● Work task
For the listing below, print exactly the lines from the line with "The L100Y/I105Y variant's" to the line with "## The acidic rim and the C-terminal helix", both included, and nothing beyond them.

● Exercise material
==*==
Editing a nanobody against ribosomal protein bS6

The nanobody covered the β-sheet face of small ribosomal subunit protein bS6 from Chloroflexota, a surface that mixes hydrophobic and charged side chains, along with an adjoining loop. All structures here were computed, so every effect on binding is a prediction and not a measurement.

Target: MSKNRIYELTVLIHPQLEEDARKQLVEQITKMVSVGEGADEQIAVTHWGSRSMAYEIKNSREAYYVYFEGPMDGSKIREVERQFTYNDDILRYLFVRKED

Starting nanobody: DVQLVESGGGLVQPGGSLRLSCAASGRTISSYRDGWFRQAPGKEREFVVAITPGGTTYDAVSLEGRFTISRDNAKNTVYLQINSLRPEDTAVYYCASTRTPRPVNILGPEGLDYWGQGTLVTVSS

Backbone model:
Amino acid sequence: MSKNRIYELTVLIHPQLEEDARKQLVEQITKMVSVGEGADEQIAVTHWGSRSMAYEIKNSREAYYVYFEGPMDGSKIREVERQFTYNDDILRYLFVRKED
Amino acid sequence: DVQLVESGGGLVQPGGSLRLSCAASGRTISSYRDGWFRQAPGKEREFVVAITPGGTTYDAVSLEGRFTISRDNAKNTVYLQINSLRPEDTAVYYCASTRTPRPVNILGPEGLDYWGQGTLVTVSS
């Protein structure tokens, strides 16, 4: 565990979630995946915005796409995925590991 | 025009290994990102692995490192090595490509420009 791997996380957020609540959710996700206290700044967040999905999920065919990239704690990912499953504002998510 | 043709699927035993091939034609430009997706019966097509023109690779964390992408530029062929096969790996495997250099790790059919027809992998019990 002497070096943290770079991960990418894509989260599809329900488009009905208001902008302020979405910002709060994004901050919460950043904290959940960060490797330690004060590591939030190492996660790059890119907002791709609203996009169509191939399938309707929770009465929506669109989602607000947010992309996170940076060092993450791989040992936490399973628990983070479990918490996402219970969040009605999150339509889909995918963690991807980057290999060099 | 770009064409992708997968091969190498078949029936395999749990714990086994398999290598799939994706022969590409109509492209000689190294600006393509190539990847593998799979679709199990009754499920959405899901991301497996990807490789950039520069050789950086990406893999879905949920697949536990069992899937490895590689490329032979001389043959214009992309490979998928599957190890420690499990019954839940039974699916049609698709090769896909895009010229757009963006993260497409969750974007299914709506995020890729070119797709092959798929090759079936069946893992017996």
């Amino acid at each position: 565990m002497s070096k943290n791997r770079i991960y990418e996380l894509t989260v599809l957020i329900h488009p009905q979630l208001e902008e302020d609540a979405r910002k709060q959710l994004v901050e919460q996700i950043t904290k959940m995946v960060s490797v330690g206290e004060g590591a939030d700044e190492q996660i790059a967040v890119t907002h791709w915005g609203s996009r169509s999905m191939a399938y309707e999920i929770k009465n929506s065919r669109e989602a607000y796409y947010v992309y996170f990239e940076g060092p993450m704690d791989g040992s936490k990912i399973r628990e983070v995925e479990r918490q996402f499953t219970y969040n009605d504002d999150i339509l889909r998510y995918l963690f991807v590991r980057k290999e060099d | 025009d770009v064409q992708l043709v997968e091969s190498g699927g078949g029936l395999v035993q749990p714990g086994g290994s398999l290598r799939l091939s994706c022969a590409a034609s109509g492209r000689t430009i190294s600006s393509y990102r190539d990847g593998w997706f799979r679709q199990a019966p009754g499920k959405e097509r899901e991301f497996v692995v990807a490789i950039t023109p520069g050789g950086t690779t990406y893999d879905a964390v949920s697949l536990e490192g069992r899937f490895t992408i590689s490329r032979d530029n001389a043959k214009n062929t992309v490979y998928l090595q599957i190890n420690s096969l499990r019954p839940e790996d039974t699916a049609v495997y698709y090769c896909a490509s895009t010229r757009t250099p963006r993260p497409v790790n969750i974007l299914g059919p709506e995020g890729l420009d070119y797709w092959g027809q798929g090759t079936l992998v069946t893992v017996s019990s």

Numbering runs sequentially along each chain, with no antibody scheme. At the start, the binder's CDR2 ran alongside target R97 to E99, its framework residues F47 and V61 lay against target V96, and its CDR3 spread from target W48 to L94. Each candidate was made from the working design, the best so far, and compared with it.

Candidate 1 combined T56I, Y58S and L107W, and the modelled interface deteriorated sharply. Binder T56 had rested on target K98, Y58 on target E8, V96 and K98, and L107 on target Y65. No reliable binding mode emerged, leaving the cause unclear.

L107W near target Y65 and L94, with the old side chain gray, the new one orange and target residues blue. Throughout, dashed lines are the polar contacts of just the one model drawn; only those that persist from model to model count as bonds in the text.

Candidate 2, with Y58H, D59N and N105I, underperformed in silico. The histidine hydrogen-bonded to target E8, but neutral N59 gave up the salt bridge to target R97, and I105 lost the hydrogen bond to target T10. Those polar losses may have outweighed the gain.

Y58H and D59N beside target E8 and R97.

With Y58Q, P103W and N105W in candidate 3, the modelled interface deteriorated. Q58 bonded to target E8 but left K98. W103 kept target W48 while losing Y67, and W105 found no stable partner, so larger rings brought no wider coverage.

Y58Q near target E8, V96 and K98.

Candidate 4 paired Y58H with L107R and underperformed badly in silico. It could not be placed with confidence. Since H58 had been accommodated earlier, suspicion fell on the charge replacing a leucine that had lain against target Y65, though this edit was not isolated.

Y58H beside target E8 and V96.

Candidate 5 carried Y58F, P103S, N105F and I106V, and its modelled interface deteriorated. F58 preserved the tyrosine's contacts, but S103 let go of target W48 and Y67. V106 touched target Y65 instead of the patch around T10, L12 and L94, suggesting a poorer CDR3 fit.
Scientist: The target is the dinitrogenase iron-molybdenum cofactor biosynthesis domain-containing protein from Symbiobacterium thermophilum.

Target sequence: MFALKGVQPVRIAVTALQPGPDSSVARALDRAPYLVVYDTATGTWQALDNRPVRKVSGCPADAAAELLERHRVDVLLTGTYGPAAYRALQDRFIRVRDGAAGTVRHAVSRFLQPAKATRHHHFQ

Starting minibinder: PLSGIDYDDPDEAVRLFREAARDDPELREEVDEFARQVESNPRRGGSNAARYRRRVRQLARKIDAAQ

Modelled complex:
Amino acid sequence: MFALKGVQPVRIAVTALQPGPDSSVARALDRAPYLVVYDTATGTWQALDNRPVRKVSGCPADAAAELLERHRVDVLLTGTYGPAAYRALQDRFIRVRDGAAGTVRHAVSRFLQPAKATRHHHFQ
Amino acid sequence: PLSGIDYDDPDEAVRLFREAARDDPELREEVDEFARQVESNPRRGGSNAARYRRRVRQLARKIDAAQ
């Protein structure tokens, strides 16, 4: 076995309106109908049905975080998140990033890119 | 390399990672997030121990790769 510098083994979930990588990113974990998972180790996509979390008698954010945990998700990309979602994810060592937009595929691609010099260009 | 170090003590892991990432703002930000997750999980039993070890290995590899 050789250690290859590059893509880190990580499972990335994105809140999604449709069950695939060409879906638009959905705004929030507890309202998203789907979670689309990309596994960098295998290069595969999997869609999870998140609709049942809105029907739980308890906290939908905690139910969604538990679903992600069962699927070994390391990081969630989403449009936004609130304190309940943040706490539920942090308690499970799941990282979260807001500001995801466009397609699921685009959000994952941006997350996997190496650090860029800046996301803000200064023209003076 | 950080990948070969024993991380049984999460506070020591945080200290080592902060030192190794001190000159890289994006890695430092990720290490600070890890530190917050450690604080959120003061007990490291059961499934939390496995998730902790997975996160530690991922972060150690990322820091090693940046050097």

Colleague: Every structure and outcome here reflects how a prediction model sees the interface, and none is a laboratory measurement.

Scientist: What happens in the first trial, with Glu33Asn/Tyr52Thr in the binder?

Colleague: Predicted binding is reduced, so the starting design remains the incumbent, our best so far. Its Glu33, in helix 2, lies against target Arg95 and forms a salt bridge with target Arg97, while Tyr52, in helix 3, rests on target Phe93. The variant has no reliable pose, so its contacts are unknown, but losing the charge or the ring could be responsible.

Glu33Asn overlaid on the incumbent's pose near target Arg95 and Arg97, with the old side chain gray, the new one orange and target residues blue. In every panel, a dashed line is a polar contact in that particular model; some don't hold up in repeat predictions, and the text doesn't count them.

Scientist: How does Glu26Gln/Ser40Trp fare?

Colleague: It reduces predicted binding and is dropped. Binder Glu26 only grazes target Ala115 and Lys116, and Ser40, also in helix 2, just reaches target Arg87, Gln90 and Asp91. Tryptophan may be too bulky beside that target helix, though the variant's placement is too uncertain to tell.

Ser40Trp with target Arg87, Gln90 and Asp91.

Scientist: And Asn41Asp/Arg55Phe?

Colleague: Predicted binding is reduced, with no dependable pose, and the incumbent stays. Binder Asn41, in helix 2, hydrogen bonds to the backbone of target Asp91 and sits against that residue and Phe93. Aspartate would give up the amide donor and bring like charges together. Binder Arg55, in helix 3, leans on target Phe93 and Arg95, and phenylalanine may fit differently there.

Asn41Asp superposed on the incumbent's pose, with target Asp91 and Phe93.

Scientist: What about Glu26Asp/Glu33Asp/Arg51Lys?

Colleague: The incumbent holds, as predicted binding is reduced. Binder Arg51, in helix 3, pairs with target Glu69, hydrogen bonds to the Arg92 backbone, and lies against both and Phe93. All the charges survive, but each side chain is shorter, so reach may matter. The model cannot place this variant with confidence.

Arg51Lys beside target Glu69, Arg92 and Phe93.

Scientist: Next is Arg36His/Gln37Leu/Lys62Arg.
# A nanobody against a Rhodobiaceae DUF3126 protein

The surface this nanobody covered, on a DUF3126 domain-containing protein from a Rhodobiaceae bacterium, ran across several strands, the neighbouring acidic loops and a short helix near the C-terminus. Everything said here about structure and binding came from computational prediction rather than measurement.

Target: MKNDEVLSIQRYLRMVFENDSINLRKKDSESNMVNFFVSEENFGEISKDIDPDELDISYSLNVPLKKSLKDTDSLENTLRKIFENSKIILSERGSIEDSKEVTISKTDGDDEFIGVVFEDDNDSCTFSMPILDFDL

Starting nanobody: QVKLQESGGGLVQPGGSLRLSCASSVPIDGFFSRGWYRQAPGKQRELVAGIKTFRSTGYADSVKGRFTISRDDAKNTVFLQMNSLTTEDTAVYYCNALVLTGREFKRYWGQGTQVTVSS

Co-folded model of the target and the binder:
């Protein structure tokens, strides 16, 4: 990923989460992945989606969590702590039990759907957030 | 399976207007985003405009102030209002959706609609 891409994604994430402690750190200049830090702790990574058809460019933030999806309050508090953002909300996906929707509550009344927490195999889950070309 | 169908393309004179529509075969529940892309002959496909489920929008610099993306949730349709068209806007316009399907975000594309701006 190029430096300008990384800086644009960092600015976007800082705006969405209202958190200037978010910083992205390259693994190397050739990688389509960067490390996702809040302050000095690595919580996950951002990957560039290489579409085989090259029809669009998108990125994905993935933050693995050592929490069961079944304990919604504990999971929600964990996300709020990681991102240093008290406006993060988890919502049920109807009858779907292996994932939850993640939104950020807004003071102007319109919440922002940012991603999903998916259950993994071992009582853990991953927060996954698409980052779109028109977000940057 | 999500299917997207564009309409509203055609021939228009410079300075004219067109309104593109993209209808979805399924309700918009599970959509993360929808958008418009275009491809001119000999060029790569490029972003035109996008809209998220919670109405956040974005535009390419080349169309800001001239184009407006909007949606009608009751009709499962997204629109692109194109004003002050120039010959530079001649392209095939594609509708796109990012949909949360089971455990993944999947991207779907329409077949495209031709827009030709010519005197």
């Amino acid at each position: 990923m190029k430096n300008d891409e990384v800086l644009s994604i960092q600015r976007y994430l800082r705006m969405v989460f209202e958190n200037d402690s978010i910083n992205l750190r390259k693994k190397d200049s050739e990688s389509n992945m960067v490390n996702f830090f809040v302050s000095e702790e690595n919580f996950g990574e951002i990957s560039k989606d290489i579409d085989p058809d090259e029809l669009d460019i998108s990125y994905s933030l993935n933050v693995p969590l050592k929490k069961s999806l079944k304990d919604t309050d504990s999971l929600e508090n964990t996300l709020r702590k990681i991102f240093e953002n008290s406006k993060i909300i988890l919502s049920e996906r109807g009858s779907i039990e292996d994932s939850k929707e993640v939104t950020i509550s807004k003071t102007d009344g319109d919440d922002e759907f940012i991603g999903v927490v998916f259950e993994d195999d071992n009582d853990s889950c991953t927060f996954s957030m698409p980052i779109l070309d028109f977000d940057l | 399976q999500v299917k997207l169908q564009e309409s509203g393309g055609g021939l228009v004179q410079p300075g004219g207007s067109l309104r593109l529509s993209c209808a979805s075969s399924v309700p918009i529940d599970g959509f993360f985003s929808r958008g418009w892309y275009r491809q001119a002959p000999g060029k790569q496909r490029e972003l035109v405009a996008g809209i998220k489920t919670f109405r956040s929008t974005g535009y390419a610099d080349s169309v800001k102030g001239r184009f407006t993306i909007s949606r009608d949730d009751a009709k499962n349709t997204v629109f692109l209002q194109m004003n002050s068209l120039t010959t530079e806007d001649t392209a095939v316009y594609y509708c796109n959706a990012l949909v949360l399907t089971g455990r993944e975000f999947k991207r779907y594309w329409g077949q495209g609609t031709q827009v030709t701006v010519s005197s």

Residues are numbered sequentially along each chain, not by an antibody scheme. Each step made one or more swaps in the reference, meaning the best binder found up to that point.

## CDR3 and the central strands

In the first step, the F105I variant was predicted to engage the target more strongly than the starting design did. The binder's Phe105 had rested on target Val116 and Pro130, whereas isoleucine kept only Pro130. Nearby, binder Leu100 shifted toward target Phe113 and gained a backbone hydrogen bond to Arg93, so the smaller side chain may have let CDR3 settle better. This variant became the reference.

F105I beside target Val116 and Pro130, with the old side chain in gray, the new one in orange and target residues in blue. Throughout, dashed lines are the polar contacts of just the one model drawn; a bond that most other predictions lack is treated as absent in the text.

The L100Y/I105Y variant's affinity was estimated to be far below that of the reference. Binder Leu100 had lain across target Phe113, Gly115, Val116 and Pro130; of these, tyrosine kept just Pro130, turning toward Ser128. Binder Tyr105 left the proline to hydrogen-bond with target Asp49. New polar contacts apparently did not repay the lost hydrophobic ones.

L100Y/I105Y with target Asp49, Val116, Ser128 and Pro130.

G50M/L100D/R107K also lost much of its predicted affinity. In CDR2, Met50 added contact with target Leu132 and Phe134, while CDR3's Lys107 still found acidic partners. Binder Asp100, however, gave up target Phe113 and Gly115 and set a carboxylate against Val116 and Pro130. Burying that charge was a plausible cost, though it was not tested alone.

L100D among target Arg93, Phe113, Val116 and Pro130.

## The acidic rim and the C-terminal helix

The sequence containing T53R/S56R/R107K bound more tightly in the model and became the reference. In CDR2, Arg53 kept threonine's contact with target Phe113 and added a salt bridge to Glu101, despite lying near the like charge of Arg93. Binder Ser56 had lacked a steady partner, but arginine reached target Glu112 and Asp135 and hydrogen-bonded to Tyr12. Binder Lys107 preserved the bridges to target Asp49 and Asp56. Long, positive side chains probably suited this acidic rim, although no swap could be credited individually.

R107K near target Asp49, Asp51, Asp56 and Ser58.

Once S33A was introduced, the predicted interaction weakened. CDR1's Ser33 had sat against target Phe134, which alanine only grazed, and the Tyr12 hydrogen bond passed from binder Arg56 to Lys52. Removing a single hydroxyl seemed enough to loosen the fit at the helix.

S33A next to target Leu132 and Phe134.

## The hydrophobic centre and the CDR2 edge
==*==
● Response
The L100Y/I105Y variant's affinity was estimated to be far below that of the reference. Binder Leu100 had lain across target Phe113, Gly115, Val116 and Pro130; of these, tyrosine kept just Pro130, turning toward Ser128. Binder Tyr105 left the proline to hydrogen-bond with target Asp49. New polar contacts apparently did not repay the lost hydrophobic ones.

L100Y/I105Y with target Asp49, Val116, Ser128 and Pro130.

G50M/L100D/R107K also lost much of its predicted affinity. In CDR2, Met50 added contact with target Leu132 and Phe134, while CDR3's Lys107 still found acidic partners. Binder Asp100, however, gave up target Phe113 and Gly115 and set a carboxylate against Val116 and Pro130. Burying that charge was a plausible cost, though it was not tested alone.

L100D among target Arg93, Phe113, Val116 and Pro130.

## The acidic rim and the C-terminal helix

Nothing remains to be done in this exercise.